Figure 7. K125R Mutation Abrogates H3-CATD Ubiquitylation and Localization at Centromeres.

(A) Delocalization of the H3-CATD K125R mutant at centromeres. HeLa cells were cultured, transfected, and immunostained (see Immunofluorescence in Supplemental Experimental Procedures). Scale bar, 10 μm.

(B) Histogram quantifying H3-CATD WT and K125R signals at centromeres given in (A). Signals were normalized with those in H3-CATD WT, and mean percentages (±SD) are shown. ****p < 0.0001 compared with H3-CATD WT (Student's t test).

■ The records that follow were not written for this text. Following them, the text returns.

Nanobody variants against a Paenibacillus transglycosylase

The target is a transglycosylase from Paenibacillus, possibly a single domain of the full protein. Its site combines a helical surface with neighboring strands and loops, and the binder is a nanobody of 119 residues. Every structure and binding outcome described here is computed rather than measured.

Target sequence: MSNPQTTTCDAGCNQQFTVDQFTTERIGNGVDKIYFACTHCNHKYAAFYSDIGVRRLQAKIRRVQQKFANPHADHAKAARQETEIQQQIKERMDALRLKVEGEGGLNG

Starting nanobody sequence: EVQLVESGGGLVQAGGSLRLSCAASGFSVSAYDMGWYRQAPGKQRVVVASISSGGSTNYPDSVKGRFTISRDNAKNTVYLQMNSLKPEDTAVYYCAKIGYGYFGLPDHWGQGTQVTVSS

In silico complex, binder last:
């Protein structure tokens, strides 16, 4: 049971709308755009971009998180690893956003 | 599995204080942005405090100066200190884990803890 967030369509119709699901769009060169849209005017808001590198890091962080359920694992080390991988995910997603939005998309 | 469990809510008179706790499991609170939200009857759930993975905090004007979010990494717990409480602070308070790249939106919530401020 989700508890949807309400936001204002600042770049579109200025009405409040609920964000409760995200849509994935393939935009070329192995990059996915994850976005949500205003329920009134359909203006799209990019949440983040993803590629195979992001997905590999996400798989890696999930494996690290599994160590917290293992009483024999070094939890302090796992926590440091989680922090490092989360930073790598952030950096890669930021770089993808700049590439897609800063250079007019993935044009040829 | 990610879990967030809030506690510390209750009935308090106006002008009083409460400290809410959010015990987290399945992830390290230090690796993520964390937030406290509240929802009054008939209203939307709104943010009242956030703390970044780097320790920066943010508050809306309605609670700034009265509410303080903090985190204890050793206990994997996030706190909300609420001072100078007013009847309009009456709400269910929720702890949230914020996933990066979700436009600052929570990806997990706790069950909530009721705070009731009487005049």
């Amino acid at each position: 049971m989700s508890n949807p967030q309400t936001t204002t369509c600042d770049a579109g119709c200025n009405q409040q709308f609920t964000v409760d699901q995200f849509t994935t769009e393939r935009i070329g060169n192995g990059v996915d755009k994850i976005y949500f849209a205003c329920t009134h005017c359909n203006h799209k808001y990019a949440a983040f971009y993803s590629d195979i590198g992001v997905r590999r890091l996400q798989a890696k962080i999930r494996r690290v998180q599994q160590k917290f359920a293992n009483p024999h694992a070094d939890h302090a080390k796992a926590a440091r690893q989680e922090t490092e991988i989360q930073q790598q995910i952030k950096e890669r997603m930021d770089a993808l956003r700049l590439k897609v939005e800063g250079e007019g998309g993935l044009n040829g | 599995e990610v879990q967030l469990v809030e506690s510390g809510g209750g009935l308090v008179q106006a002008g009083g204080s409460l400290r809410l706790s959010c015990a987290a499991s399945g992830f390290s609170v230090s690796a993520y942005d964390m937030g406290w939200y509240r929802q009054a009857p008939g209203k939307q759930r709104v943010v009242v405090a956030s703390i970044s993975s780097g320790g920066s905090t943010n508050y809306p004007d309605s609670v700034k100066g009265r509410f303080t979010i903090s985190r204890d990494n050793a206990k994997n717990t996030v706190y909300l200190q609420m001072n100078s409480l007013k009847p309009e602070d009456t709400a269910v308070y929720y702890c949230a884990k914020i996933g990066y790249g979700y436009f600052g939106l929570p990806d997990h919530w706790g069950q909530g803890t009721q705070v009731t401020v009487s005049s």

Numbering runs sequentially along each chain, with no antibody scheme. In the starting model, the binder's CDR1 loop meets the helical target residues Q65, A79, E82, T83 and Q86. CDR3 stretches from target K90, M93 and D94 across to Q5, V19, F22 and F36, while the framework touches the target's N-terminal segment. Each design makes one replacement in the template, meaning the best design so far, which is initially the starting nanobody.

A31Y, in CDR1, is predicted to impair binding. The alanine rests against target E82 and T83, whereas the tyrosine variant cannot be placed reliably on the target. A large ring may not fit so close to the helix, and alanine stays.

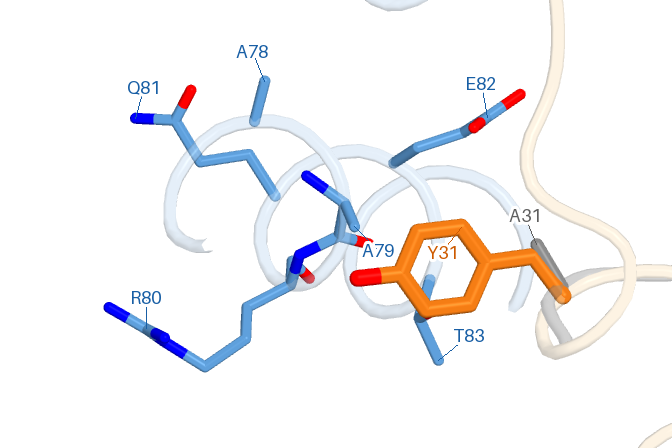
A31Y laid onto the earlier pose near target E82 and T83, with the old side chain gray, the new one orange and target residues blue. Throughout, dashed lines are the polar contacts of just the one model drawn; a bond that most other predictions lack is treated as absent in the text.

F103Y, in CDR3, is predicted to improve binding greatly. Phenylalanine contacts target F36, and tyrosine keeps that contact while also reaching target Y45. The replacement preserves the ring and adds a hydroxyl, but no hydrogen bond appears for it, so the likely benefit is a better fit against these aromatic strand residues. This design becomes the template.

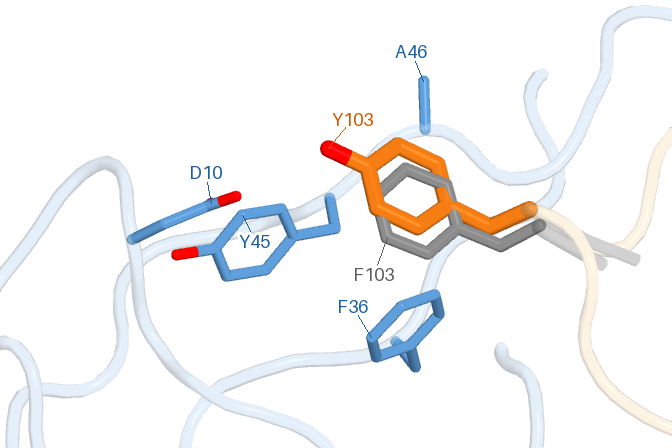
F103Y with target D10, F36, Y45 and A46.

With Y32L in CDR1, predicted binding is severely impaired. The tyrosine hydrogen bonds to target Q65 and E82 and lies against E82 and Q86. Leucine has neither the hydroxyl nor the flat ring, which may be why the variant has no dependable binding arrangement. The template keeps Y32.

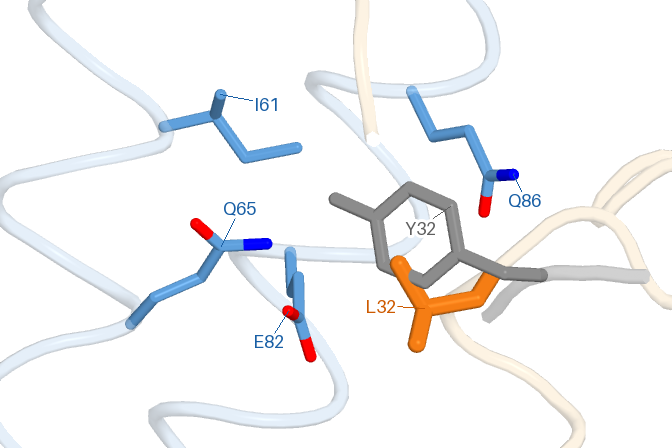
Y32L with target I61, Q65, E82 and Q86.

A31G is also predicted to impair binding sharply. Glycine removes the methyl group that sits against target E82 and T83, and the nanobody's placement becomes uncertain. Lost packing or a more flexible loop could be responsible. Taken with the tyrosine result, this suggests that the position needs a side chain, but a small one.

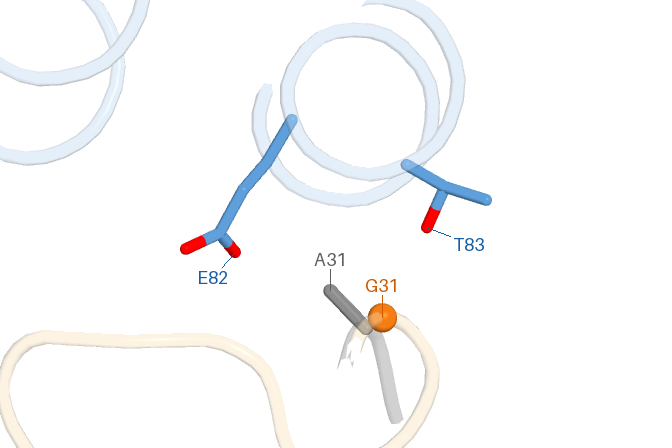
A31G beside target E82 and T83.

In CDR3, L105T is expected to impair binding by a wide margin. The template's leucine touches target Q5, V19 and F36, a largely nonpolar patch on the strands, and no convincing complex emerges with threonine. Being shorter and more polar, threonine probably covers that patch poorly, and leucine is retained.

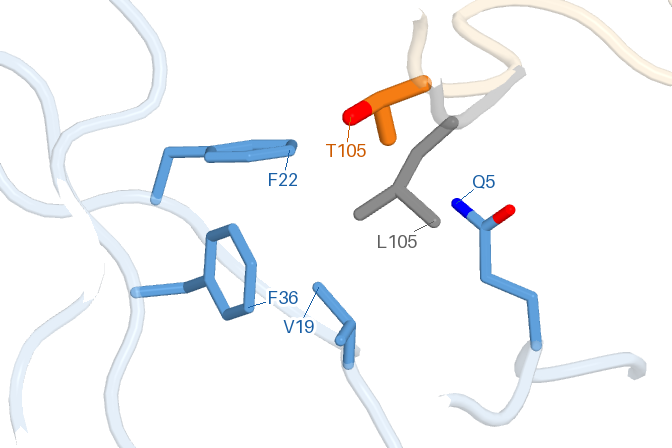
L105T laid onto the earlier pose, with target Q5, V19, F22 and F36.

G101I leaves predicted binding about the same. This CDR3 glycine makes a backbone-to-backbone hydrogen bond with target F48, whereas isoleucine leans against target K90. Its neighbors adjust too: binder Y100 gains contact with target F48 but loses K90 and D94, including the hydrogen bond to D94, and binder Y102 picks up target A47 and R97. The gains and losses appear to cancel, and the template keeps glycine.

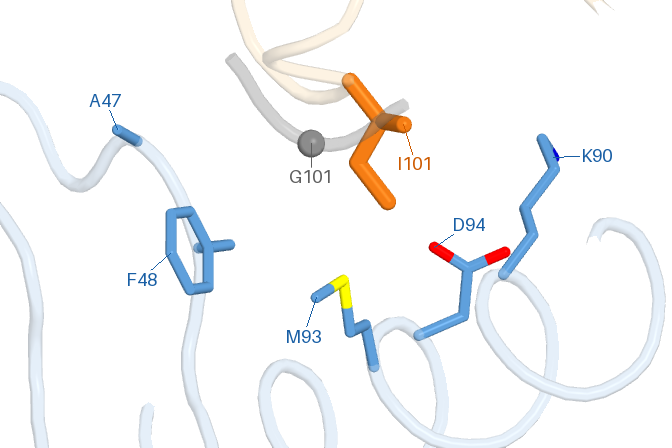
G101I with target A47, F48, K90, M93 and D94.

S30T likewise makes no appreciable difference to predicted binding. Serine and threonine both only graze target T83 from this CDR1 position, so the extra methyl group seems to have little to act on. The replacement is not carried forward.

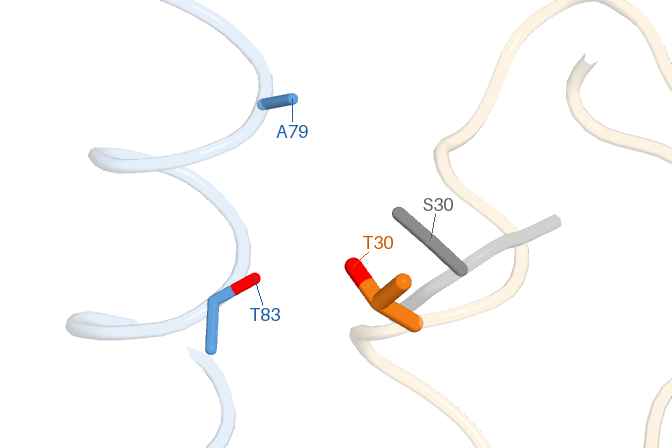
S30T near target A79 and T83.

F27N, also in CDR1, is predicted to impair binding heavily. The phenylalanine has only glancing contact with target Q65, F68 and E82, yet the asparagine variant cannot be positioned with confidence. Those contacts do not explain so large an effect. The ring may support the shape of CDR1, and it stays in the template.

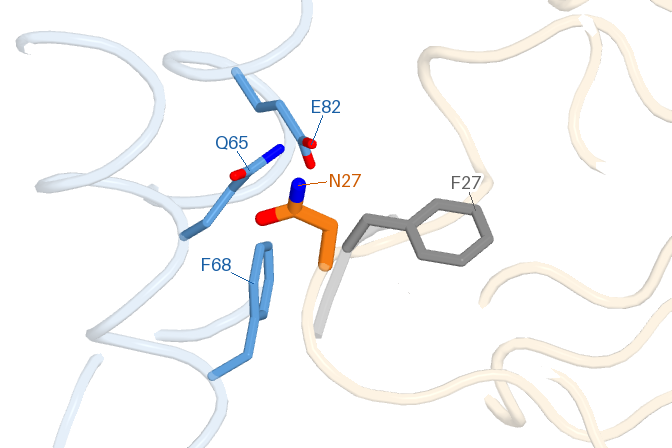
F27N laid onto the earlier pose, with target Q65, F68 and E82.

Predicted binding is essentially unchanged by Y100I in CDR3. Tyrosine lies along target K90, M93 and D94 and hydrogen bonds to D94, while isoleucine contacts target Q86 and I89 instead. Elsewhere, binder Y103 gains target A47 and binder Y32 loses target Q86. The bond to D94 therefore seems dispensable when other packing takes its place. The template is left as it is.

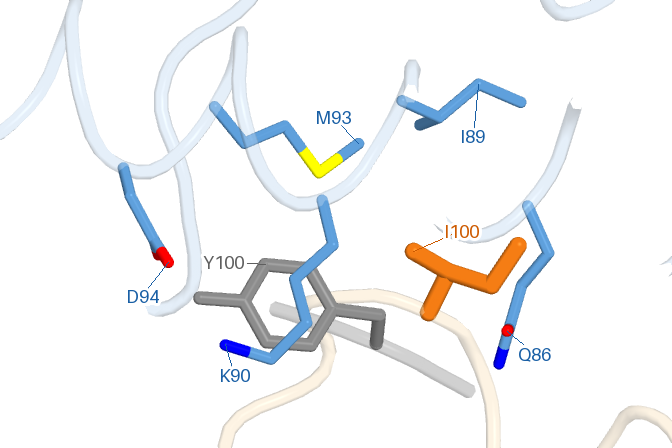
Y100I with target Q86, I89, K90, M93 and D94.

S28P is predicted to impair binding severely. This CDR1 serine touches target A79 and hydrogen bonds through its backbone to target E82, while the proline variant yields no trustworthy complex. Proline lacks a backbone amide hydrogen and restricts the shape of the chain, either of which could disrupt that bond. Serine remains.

(C) Overexpressed pEYFP-H3-CATD WT and K125R were confirmed, but levels of EYFP-H3-CATD remained unchanged between the WT and K125R mutant. *, **, and *** indicate non-specific bands.

(D) The H3-CATD K125R mutation abrogates ubiquitylation of CENP-A in vivo (pEYFP vector background; see also Experimental Procedures). Proteins in 5% of the total cell lysates (Input) and immunoprecipitates (IP) were separated by a 10% SDS-PAGE. YFP Vec, pEYFP vector only; WT, pEYFP-H3-CATD WT; K125R, pEYFP-H3-CATD K125R. Bands of putative di-Ub-YFP-H3-CATD (**) and putative mono-Ub-YFP-H3-CATD (*) are indicated with arrows.

(E) The H3-CATD K125R mutation abrogates ubiquitylation of CENP-A in vivo (pTRM4 vector background; see also Experimental Procedures). Proteins in 5% of the total cell lysates (Input) and immunoprecipitates (IP) obtained using ANTI-FLAG M2 Affinity Gel (SIGMA-ALDRICH) were detected. Vec, pTRM4 vector only; WT, pTRM4-H3-CATD WT-Flag; K125R, pTRM4-H3-CATD K125R-Flag. Bands of putative di-Ub-H3-CATD-Flag (**) and putative mono-Ub-H3-CATD-Flag (*) are indicated with arrows.